Apa katanya tadi? dia akan menghajar Abidzar kalau berani menggangguku kembali?

"Zeline itu sudah tidak mengharapkan kamu lagi semenjak ia memutuskan untuk bercerai. Jadi jangan kamu kira Zeline itu diam karena masih berharap kamu berubah dan kembali ke sisinya. Tidak! bagi Zeline kamu bukan siapa-siapa lagi selain ayah dari Alwar"

Lagi-lagi aku dibuat melongo dengan setiap perkataan yang keluar dari mulutnya.

Apa ini? Neandro membelaku?

"Kamu juga bukan siapa-siapa Zeline, jadi jangan ikut campur terlalu dalam perihal urusan kami. Aku berhak mengaturnya, dia masih ibu dari anakku, jadi dia harus bisa menjaga dirinya agar menjadi contoh yang baik bagi Alwar" mulutku terkatup rapat. Memang tidak ada yang salah dengan apa yang Abidzar ucapkan.
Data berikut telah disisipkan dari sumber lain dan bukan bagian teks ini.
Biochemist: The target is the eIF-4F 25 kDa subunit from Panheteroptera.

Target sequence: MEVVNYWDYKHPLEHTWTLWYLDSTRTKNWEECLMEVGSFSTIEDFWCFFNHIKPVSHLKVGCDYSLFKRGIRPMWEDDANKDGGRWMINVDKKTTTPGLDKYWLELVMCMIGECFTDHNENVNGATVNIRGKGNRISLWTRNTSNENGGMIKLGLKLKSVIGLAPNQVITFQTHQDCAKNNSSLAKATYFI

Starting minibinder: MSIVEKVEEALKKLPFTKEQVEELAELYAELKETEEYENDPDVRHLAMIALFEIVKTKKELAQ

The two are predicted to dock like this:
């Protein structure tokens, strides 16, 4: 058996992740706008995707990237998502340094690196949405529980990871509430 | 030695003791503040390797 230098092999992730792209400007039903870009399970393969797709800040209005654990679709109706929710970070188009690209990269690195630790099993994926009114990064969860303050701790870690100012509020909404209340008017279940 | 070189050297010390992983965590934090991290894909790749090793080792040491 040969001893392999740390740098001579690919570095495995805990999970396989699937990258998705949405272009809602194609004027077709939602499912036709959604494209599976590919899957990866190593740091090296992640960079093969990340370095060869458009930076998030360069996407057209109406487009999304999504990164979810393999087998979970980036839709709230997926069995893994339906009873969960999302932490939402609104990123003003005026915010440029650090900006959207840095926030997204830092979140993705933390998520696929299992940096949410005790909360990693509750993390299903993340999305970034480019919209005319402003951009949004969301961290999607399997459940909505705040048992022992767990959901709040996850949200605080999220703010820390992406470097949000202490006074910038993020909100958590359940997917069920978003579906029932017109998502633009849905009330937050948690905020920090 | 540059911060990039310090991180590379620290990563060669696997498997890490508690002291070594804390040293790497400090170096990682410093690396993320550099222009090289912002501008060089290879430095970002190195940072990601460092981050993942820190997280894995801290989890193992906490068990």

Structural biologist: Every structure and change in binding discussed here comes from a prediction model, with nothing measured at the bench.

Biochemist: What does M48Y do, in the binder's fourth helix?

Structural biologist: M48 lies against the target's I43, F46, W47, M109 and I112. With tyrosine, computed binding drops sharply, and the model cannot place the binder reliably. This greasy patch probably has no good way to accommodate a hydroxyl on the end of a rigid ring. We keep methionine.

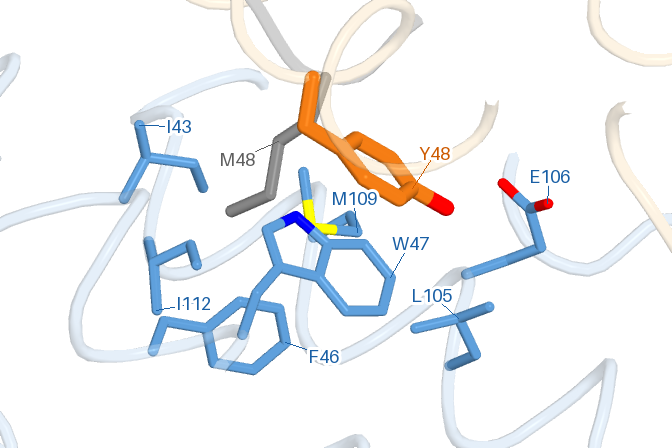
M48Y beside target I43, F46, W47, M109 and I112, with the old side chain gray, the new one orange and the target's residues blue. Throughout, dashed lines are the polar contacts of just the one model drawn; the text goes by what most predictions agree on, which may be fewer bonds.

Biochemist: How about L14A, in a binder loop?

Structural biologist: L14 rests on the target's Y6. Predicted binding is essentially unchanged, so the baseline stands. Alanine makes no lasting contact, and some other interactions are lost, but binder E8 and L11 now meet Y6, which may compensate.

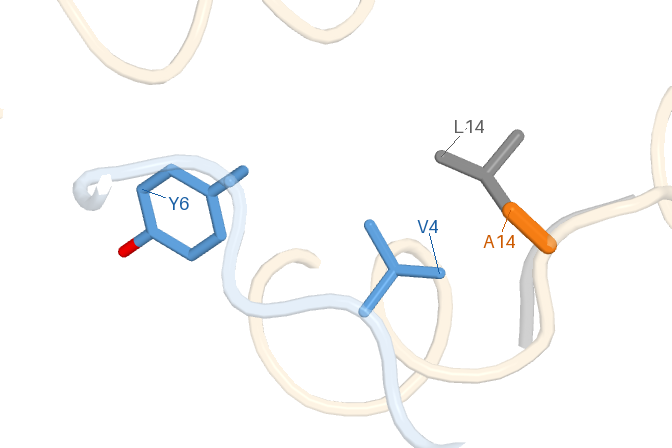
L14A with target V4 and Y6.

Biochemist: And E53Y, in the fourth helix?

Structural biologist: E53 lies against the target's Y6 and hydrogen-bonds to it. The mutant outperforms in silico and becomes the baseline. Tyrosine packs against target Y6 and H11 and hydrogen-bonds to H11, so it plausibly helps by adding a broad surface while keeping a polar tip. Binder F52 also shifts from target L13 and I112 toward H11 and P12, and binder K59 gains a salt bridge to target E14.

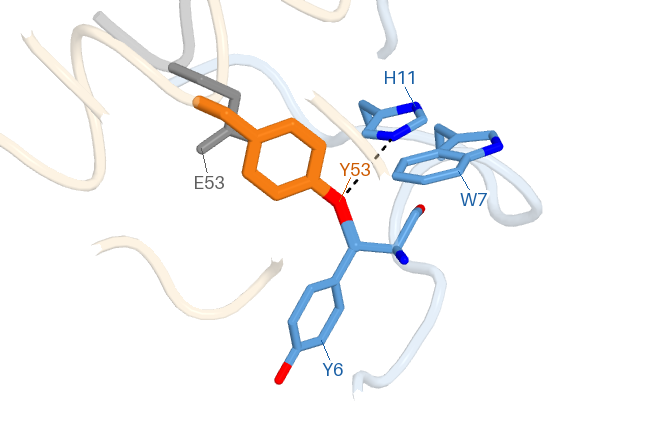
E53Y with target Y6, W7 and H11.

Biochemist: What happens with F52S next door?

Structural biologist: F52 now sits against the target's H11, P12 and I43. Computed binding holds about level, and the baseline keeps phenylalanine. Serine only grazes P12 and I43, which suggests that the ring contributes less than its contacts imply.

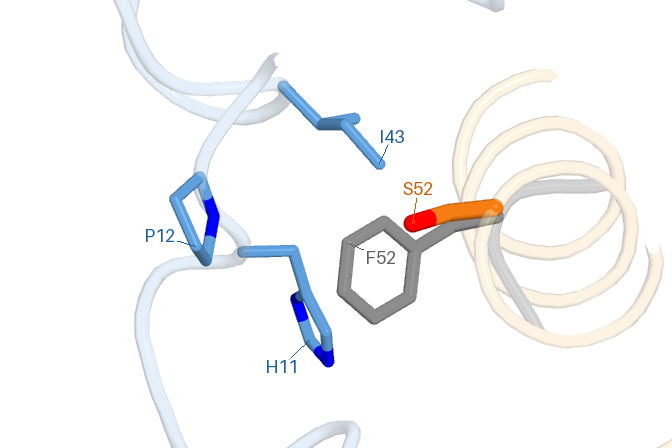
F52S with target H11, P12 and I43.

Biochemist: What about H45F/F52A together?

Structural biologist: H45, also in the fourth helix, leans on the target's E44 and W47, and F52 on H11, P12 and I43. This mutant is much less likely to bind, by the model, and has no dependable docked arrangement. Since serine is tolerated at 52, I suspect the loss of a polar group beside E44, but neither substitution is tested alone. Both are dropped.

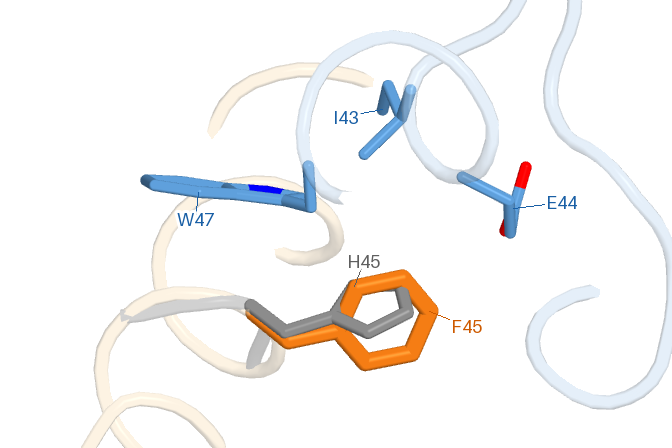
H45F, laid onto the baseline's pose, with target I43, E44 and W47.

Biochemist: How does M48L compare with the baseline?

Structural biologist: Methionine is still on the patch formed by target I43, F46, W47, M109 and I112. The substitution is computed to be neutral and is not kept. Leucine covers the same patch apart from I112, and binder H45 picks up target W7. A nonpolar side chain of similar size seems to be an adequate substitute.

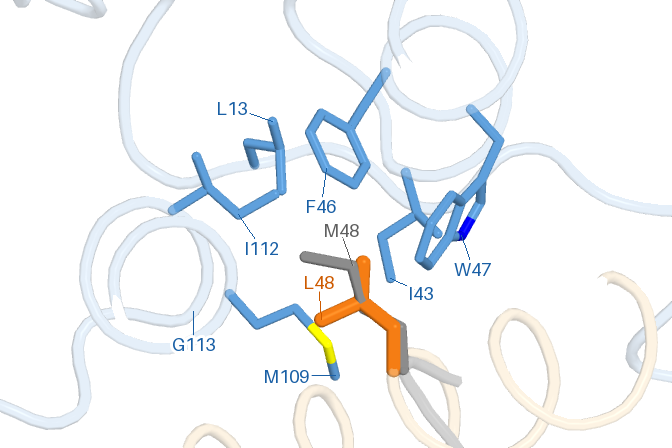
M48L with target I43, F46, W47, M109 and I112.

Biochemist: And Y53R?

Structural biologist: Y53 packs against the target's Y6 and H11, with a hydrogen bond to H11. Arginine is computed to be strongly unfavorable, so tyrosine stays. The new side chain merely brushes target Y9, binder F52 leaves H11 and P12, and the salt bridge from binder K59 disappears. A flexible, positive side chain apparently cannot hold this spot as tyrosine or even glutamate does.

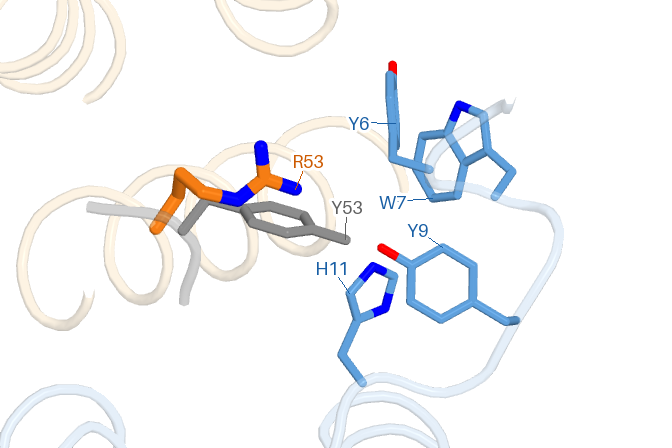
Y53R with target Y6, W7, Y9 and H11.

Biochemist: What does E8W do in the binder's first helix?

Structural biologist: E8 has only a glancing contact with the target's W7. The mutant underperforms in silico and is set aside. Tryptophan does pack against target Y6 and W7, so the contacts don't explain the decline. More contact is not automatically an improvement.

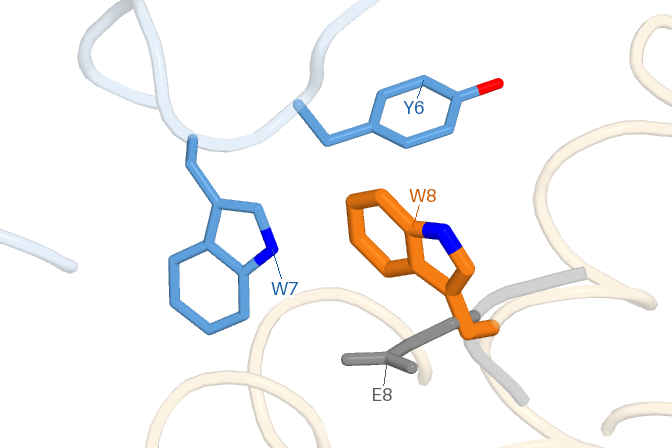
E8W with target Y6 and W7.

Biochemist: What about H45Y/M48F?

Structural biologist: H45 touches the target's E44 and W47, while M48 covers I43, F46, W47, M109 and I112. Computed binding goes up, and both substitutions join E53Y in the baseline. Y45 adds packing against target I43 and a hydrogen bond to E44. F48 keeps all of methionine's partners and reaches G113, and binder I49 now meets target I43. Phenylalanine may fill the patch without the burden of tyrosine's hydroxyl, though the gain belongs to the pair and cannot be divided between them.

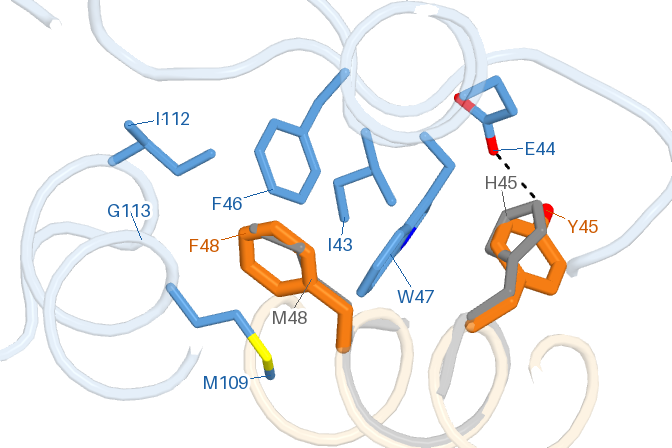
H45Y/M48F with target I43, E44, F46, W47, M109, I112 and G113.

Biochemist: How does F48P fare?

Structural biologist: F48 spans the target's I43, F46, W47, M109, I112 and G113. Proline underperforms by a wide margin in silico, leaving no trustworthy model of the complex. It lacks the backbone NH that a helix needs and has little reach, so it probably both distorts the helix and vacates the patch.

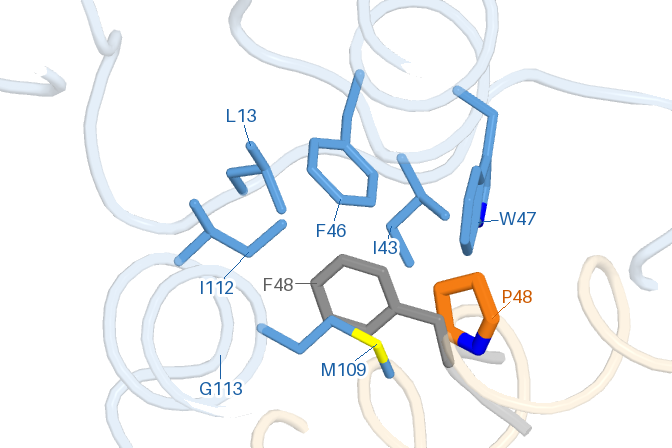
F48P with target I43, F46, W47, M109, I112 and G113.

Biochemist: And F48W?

Seakan menyadari keterdiamanku, Nean menatapku lalu tersenyum menenangkan.

"Aku memang bukan siapa-siapa Zeline saat ini, tapi sebagai manusia yang masih punya rasa empati, aku tidak terima kalau kamu menjelek-jelekkan Zeline seperti tadi. Harusnya kamu belajar darinya, dia tidak pernah mengungkapkan keburukanmu sedikitpun pada media. Aku saja baru tahu setelah mendengar secara langsung dari mulut Zeline ketika dia membalas perkataan burukmu barusan" wajah Abidzar mengeras, namun kemudian tanpa di sangka ia keluar dari rumah tanpa pamit lagi denganku.

Tanpa sadar aku menghela nafas lega setelah kepergiannya. Tubuhku luruh dilantai, badanku rasanya tidak bertulang.
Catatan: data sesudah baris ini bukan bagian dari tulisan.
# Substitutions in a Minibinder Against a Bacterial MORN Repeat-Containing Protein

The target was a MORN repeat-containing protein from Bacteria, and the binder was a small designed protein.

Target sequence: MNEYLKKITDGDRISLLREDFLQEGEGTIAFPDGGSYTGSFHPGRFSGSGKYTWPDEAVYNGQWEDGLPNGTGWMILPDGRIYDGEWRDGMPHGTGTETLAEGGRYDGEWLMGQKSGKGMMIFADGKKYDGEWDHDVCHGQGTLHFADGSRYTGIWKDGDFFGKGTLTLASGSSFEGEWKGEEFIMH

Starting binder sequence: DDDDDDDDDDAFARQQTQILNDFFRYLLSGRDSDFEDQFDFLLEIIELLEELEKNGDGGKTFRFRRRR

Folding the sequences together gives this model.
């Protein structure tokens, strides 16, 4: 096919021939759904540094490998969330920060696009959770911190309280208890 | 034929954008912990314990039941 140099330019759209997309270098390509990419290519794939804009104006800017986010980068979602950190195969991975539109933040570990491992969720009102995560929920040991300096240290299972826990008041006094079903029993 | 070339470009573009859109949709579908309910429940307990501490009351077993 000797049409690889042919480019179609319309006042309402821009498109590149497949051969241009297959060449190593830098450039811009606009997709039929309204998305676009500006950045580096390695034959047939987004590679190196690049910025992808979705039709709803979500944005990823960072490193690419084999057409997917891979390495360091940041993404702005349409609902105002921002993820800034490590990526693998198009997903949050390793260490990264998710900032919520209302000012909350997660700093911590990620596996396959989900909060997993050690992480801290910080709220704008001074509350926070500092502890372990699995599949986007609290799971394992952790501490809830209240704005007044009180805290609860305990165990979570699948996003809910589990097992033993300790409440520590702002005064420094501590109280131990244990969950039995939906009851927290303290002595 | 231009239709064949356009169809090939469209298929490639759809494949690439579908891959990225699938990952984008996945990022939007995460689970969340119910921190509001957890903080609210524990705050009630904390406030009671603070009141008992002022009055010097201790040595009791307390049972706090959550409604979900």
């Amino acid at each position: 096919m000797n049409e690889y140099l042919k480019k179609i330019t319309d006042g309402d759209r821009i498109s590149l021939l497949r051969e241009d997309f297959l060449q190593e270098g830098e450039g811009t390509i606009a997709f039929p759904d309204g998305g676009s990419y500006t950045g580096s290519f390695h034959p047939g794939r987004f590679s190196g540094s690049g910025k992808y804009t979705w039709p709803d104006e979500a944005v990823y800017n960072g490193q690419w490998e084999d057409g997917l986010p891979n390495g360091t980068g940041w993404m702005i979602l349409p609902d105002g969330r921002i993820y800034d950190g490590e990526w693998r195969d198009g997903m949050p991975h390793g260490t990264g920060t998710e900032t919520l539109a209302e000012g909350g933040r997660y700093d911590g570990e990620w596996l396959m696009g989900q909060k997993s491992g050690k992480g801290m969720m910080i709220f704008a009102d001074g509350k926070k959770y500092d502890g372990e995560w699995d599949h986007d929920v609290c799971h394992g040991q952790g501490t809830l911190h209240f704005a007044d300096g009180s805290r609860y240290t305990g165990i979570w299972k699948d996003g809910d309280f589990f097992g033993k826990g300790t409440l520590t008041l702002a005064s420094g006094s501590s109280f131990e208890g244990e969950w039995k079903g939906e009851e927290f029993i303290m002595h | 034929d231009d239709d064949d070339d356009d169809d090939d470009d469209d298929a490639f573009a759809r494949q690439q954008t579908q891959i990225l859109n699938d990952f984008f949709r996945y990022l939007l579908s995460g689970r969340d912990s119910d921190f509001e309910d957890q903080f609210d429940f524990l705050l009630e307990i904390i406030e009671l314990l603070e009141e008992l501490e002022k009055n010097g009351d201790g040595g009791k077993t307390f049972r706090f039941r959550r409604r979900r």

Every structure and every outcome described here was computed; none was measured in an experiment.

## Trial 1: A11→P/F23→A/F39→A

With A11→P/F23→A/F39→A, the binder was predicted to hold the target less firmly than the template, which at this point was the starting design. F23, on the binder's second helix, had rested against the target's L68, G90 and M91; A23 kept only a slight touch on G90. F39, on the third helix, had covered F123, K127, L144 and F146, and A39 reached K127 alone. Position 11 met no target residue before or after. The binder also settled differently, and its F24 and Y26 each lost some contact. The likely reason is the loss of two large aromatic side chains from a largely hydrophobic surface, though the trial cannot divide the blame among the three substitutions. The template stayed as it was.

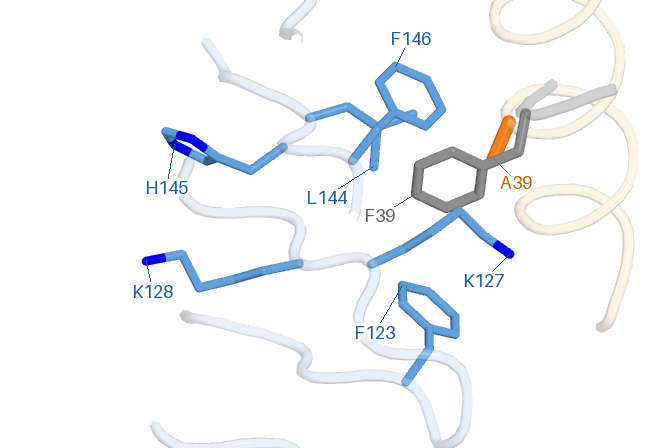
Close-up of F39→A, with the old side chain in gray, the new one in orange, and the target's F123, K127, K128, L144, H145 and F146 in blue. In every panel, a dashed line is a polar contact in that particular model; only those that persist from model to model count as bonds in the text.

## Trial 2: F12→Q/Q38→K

Neandro hanya diam, tidak tahu harus berbuat apa. Namun sesaat kemudian ia memanggil Art ku, menyuruh agar ia merengkuh tubuhku agar pindah ke atas sofa.

Setelah aku cukup tenang, Nean mengucapkan maaf padaku. Wajahnya sedikit pucat, ia merasa bersalah karena tidak bisa menenangkan aku di saat terpuruk begini.

"Aku gak bisa sembarangan menyentuhmu, apalagi merengkuh tubuhmu sembarangan. Aku takut akan timbul fitnah dan malah membuat masalah denganmu" aku tersenyum di dalam hati melihat tingkah manis Nean.

"Tidak apa-apa. Terima kasih sudah menghargaiku, aku cukup terharu mendapat perlakuan darimu"

Aku yang salah lihat atau tidak, tapi wajah putih Nean memerah ketika aku puji.